Much excitement has surrounded the finding of large amounts of structural variation in the human genome. But what contribution does this make to phenotypic variation? A recent study provides evidence that human copy number variants (CNVs) have had a role in the adaptation of humans to their surroundings.

Chris Ponting and colleagues looked at CNVs that were identified in previous studies and used a bioinformatics approach to compare features of CNVs with those of the genome as a whole. Among their findings, the authors showed that CNVs are enriched in genes, and that different gene types are present unevenly within them. Genes that are involved in Mendelian diseases are underrepresented, which could be explained if the extra gene copies provided by CNVs compensate for mutations that might otherwise lead to disease.
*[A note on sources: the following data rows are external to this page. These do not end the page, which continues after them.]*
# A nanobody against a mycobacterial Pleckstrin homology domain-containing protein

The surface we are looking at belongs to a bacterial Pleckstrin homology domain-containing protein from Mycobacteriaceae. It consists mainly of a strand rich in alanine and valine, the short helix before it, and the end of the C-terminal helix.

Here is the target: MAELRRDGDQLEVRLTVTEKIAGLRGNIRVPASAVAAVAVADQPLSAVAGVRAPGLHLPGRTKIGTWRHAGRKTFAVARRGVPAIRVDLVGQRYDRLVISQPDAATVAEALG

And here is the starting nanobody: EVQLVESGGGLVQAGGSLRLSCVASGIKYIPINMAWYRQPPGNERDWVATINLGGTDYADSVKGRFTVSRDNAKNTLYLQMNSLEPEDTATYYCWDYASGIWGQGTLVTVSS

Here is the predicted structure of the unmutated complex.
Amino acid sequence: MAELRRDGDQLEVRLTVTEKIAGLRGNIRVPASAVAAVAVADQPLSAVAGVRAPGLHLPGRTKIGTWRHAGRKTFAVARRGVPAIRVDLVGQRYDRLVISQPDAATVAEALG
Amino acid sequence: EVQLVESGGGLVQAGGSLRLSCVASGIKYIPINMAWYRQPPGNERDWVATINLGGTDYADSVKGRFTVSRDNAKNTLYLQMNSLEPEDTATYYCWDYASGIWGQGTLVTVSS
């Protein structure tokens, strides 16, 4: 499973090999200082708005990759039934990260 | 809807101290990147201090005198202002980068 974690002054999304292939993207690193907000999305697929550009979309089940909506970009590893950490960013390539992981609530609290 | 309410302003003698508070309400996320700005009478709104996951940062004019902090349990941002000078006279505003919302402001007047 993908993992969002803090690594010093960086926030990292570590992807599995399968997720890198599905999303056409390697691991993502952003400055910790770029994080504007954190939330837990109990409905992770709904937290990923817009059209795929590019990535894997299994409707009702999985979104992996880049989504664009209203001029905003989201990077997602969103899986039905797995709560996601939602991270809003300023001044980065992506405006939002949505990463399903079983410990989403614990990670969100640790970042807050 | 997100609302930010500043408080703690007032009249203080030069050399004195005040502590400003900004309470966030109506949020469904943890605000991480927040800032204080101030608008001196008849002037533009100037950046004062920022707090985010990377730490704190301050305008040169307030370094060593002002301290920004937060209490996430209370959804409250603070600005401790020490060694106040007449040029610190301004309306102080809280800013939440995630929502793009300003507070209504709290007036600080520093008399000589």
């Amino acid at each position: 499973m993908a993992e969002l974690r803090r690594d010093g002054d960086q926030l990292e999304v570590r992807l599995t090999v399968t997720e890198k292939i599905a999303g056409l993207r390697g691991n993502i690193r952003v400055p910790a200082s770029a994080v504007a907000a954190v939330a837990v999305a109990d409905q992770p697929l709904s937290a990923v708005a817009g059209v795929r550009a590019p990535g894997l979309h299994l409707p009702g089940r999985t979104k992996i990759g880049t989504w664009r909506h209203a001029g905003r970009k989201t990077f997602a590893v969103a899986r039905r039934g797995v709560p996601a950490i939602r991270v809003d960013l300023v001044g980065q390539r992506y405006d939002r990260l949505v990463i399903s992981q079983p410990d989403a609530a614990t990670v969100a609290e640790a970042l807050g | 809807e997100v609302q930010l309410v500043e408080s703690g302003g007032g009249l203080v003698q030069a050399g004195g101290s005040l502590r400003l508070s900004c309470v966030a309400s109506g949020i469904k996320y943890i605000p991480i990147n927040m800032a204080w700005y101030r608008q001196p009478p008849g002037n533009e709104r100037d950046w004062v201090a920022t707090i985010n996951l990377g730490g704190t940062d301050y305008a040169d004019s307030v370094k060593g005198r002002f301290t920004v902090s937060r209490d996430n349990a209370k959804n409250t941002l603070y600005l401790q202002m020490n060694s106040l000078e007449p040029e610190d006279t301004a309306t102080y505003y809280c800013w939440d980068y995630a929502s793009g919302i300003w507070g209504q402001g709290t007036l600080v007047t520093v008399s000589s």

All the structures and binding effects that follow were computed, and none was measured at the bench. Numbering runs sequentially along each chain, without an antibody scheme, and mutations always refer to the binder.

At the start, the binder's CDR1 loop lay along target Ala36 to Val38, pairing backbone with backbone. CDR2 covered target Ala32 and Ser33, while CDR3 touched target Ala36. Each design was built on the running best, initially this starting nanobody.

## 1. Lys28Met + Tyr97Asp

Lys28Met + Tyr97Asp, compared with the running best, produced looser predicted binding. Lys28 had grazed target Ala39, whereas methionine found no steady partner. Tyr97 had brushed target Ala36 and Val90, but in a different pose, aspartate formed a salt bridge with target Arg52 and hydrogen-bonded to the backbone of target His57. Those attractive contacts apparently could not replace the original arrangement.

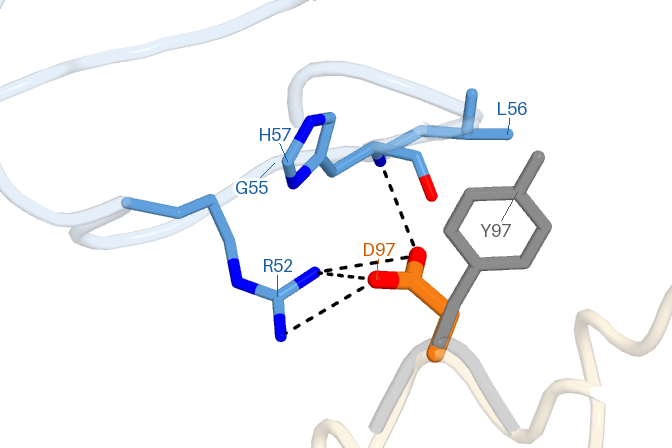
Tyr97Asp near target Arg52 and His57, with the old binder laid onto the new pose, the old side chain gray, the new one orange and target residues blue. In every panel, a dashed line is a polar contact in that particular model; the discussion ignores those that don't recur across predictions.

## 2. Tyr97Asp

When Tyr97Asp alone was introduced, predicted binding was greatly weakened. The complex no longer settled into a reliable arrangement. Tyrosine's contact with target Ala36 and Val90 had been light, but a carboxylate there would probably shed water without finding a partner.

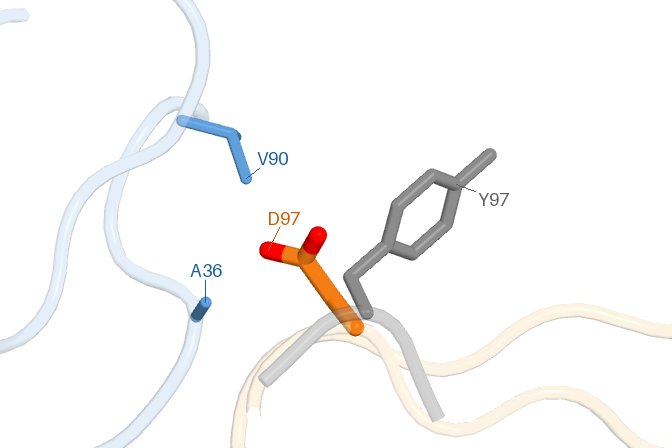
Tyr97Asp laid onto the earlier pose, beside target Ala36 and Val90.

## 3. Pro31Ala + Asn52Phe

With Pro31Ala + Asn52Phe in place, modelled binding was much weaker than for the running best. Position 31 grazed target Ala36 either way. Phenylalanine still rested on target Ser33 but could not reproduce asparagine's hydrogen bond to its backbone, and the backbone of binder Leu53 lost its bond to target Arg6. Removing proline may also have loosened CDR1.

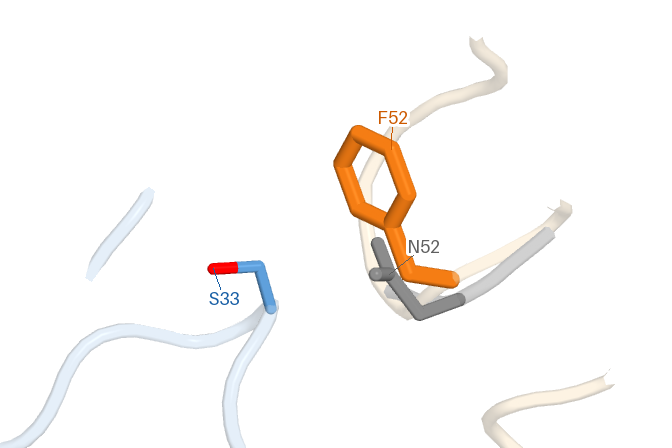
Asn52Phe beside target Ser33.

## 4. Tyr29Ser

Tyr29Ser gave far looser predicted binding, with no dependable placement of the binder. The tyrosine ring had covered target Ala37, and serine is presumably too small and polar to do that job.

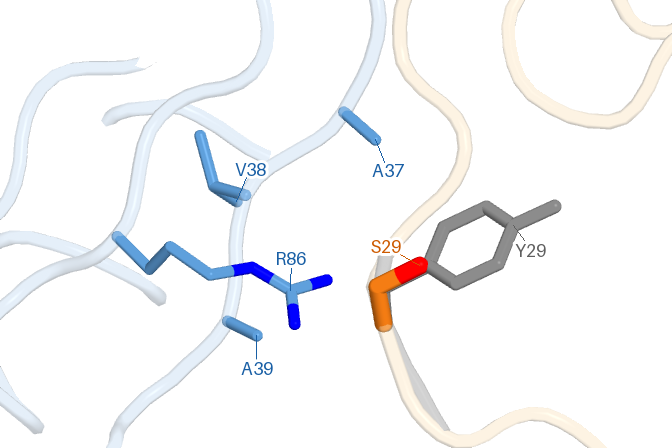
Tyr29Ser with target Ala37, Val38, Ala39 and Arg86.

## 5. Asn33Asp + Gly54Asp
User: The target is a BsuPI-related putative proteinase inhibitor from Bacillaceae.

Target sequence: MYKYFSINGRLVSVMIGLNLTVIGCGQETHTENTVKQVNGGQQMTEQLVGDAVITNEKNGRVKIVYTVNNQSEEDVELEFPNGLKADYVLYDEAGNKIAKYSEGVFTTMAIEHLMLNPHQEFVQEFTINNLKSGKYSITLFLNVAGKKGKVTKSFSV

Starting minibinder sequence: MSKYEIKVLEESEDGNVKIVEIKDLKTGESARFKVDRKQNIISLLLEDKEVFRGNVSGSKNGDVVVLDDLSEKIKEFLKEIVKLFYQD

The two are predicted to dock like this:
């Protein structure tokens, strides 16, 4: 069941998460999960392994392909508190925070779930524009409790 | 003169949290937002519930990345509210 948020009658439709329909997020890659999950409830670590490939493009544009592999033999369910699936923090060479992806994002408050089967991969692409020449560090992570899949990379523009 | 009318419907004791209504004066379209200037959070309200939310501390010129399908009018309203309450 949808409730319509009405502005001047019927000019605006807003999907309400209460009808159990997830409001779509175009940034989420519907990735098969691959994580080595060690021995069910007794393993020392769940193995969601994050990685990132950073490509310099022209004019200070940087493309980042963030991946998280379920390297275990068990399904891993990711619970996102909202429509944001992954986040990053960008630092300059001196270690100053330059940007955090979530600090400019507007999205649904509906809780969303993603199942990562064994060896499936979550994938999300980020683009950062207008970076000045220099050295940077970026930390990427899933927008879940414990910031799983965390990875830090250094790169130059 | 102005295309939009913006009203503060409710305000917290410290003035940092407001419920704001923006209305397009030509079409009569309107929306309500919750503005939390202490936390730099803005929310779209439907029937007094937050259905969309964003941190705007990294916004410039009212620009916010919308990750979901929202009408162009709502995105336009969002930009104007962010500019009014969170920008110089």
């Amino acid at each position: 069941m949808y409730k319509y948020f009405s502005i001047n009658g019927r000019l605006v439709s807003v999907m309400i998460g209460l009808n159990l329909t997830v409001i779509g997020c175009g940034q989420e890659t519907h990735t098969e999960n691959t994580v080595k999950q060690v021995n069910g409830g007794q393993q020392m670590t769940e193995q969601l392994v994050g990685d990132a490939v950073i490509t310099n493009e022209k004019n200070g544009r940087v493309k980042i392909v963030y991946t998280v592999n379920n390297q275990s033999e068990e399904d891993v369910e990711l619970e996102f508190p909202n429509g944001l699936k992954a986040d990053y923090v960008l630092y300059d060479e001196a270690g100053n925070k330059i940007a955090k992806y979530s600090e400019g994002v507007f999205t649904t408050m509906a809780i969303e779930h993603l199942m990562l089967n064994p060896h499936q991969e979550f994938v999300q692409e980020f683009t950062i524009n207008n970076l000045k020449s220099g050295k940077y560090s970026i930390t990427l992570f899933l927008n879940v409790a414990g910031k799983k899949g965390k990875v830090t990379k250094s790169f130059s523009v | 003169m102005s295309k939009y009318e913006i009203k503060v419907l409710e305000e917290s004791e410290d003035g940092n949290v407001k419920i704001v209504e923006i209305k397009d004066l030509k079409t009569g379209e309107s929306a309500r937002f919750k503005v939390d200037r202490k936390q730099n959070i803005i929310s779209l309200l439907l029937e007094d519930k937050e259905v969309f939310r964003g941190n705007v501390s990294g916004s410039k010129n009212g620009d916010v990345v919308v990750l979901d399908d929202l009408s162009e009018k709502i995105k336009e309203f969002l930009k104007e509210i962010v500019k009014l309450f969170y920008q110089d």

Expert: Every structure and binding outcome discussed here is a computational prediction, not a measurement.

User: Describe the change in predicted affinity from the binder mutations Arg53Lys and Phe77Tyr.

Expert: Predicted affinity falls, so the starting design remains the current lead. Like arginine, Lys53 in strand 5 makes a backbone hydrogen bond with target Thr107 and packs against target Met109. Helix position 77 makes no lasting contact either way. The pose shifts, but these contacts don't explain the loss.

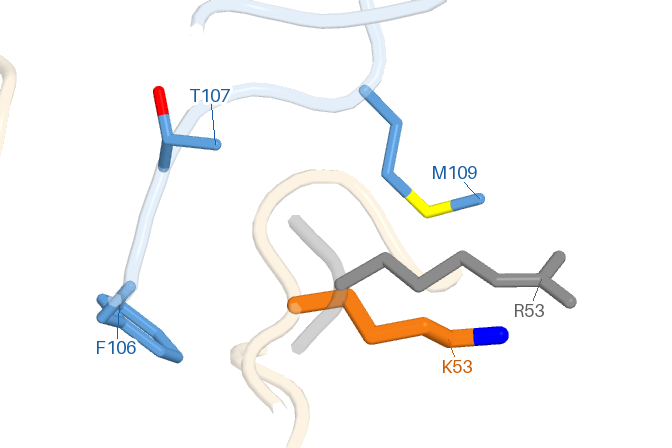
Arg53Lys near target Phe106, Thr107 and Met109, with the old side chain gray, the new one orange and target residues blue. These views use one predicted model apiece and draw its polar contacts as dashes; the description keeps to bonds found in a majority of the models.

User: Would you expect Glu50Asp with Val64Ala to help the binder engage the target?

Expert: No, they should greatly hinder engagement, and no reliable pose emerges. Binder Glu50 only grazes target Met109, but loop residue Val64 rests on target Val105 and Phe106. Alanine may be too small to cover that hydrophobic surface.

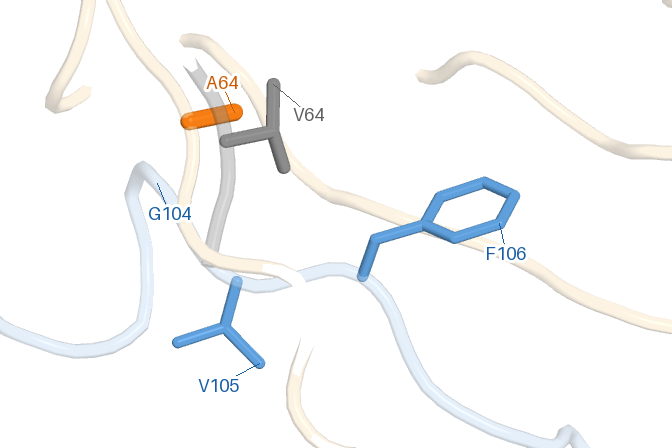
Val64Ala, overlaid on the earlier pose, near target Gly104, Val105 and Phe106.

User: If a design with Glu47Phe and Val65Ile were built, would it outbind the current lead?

By contrast, CNVs are overrepresented in genes that function in innate and acquired immunity and olfaction, and those that encode integral membrane proteins. Interestingly, these classes of gene match those that are predicted to require the ability to evolve particularly rapidly, for example, in response to altered host–pathogen interactions. Consistent with this, the authors found that the genes that contain CNVs have accumulated an unusually large number of substitutions that affect protein sequence, indicating that they have been subject to positive selection. CNVs could contribute to the ability to adapt by providing increased gene dosage, and therefore an adaptive advantage.

The search for structural variants has only recently begun, but many more are likely to be found. The findings from this study indicate that studying these variants closely will be important in understanding how humans have adapted to new environments.